Certainly, some action is needed. We could characterise Iran’s attempt to control the Strait of Hormuz and the Red Sea as more piratical than anything else; indeed, the Strait is a place where piracy and clashes of empires have long taken place. In the 17th and 18th centuries, pirates made global trade difficult. In 1718, the pirate captain Blackbeard led a blockade of the key port of Charleston, South Carolina, resulting in major losses to Britain of exports to its American colonies, as well as the items imported from them, notably pitch, tar, turpentine, and lumber—all critical materials at the time.

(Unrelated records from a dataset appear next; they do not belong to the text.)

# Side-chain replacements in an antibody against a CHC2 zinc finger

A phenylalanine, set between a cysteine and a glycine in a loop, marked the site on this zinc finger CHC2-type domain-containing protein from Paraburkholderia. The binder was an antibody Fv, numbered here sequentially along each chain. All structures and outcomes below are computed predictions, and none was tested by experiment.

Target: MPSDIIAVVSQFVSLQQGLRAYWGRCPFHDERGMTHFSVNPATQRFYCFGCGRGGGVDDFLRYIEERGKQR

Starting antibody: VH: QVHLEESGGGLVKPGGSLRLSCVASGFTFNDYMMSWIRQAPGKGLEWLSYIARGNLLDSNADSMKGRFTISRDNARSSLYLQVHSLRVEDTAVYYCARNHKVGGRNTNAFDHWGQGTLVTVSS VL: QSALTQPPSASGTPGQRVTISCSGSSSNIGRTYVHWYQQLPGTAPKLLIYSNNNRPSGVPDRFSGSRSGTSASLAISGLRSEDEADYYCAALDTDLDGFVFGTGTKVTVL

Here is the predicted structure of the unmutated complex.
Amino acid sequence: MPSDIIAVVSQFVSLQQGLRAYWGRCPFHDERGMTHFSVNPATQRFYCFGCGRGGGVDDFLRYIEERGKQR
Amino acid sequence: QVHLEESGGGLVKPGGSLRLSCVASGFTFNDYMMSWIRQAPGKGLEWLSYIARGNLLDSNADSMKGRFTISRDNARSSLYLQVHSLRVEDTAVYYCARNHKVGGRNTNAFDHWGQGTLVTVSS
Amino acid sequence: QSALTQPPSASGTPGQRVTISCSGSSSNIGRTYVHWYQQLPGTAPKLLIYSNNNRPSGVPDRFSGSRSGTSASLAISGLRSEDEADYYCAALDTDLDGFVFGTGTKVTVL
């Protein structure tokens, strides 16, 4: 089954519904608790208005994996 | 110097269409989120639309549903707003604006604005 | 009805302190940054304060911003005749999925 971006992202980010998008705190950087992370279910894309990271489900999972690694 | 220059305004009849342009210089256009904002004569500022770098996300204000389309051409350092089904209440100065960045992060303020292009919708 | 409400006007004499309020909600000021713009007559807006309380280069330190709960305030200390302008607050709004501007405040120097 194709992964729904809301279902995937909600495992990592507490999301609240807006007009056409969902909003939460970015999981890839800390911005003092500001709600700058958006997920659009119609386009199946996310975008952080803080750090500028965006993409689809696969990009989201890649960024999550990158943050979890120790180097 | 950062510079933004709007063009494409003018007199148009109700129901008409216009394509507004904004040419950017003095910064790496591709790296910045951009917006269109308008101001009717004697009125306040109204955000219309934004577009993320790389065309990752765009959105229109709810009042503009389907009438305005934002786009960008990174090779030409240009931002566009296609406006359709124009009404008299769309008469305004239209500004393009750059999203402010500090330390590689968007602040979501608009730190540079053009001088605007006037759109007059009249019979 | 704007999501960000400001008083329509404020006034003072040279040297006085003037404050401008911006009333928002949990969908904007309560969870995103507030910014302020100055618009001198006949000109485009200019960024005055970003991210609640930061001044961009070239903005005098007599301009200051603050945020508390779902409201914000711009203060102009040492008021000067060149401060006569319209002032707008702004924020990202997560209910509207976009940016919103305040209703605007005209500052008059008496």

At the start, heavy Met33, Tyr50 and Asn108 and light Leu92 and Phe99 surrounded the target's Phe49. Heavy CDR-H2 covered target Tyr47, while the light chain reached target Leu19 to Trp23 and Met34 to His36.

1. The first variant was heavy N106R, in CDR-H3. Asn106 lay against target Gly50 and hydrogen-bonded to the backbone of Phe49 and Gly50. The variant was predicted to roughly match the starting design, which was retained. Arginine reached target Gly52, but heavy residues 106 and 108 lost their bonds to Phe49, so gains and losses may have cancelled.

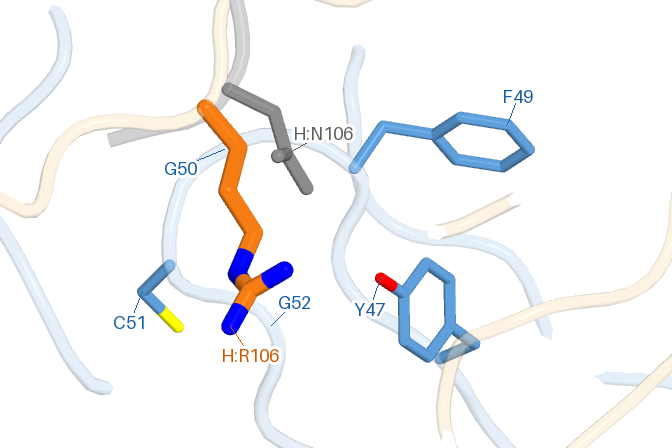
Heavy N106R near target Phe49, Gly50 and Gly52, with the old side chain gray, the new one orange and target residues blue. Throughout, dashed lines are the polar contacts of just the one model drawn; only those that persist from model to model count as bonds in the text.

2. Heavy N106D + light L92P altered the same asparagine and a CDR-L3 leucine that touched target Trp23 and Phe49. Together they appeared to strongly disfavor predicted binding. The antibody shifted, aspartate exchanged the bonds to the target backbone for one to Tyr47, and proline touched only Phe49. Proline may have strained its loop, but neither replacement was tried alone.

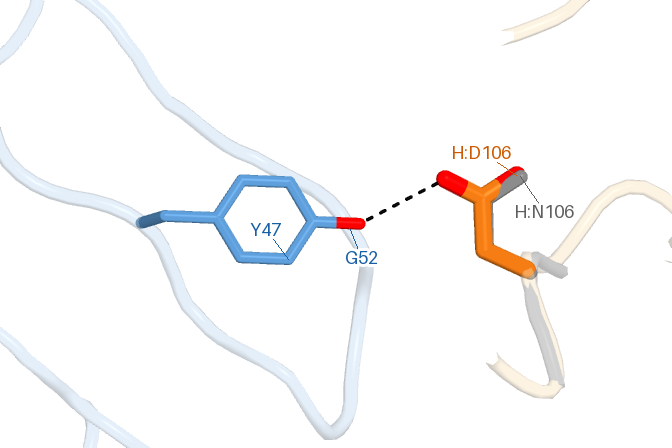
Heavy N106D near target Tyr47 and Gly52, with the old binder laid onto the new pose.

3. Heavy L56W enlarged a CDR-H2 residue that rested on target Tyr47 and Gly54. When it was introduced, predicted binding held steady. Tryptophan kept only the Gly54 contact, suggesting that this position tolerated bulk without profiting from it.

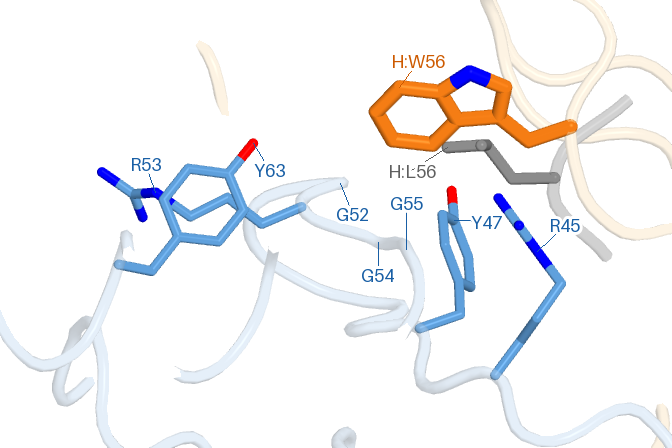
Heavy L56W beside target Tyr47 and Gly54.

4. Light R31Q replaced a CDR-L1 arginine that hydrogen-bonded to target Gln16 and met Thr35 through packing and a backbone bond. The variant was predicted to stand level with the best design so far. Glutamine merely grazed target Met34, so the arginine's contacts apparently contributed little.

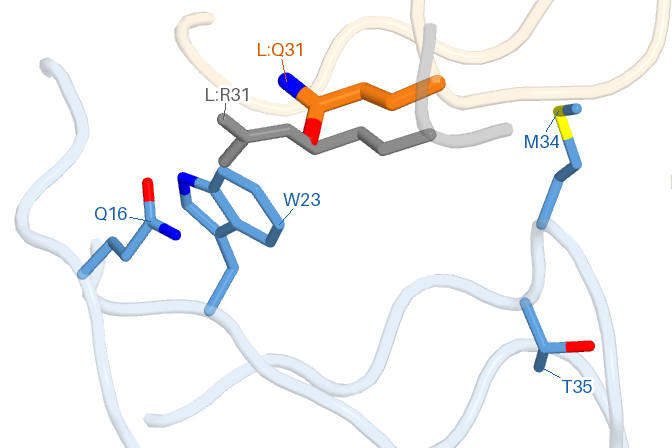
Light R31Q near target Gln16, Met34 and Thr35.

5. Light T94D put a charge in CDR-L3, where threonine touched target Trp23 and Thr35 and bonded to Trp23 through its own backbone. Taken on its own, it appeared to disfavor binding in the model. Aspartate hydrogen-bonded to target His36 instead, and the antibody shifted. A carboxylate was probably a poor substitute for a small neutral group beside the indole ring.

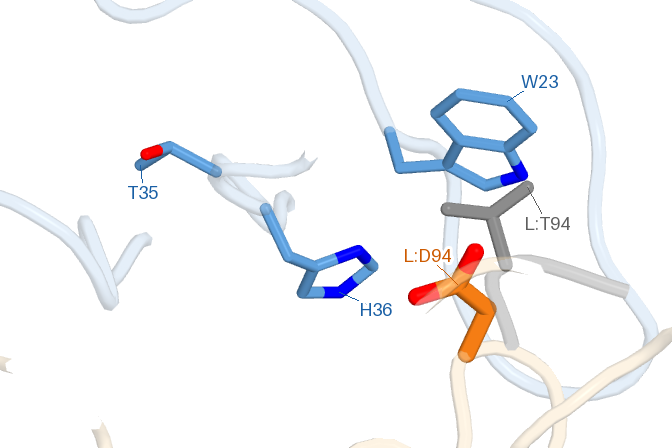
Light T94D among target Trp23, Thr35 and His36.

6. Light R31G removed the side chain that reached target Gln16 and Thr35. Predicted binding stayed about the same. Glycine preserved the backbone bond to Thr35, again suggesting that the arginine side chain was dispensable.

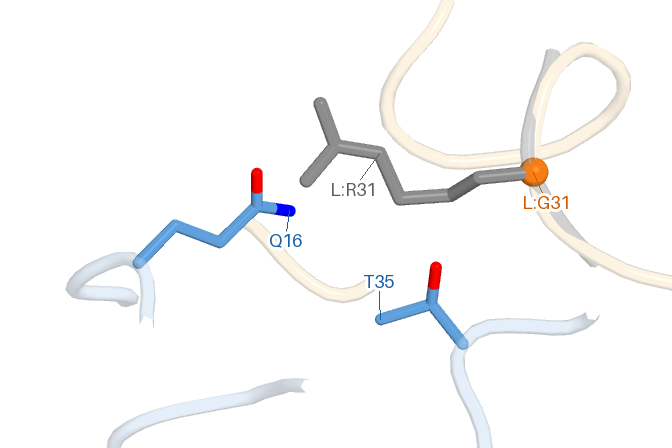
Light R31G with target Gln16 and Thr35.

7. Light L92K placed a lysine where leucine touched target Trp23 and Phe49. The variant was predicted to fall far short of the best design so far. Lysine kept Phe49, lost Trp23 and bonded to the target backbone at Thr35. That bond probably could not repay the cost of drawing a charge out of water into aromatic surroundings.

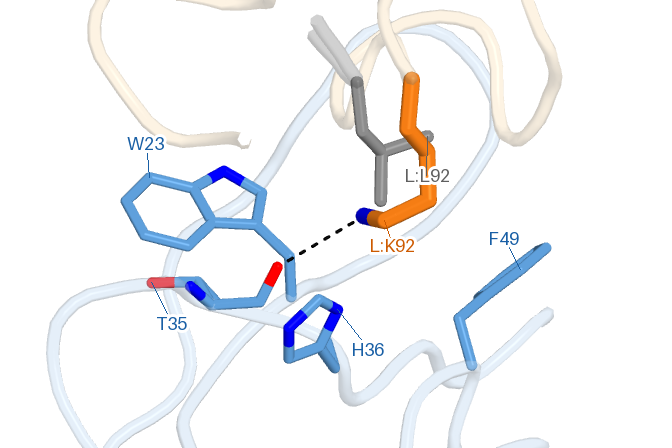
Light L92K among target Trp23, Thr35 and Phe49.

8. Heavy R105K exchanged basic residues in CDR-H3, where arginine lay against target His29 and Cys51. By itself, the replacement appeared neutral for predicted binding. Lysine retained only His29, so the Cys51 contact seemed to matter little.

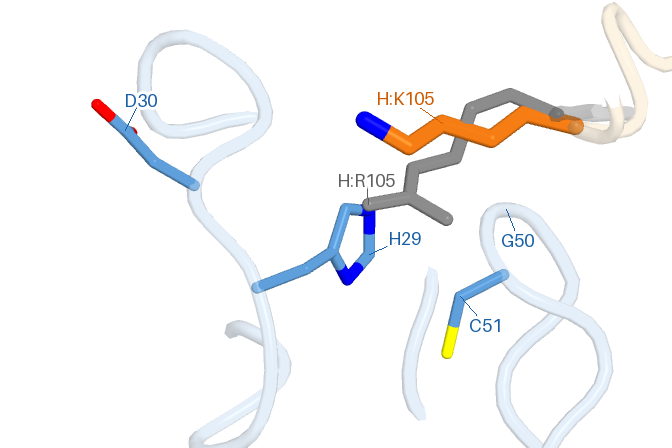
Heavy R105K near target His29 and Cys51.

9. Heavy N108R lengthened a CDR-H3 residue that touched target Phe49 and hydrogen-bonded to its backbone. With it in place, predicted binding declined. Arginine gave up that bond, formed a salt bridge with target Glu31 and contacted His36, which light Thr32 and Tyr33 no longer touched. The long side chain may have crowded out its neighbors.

“Recessions will keep happening,” Goodspeed notes, “unless we banish history.” Goodspeed’s book, of course, does not address how to confront the challenge of having the flow of a significant proportion of the world’s key strategic resources—still very much oil and gas—impeded by Iran and its allies. Fortunately, part of the solution had already occurred before the US and Israel attacked Iran: the restoration of the US as the world’s largest oil and gas producer, a kind of leverage that did not exist in 1973.
But foolishly concocted green policies, notably in Europe, have driven up energy prices without much reducing the demand for fossil fuels. This mistake has amplified the impact of the current energy shock. It is creating enormous recessionary pressures, which threaten even Germany’s long-admired industrial base. The decisions by the EU and the UK to phase out the extraction of their own potential fossil fuels, as well as seeking to ban nuclear power, have exacerbated energy supply problems. They also seem unable or unwilling to help open the Strait, leaving it to the despised Americans and the even more despised Israelis to do the dirty work.
Goodspeed suggests that the best anti-recession strategy for the West, including East Asia outside the sphere of influence of Beijing, is “to better hedge and diversify risk to absorb adverse economic shocks” and avoid hubris about our ability to withstand them. There is nothing sacred, or even intelligent, about giving the most unstable part of the world a veto over the world economy.
Developing oil and gas facilities in Guyana, Africa, and elsewhere, as well as constructing pipelines, could help reduce the significance of the Gulf. Perhaps “green energy” could play a supporting role, but not in the near future.
But that would be a longer-term strategy, and it could only partially relieve the pain currently being felt around the industrial world. To be sure, a major recession could still be headed off if the US gambit works in short order. But the recessionary clock is ticking. One estimate is that it is already costing American consumers US$400 a month.
If the Islamists remain in power and somehow continue to restrict the flow of tankers headed out of the Gulf, we can expect a possible nasty recession in the near term. But if it happens, it will be caused not by cycles of excessive greed but by events and our inability to manage them, as has historically been the case for past recessions. This is the key lesson of Goodspeed’s book, and it is one worth learning.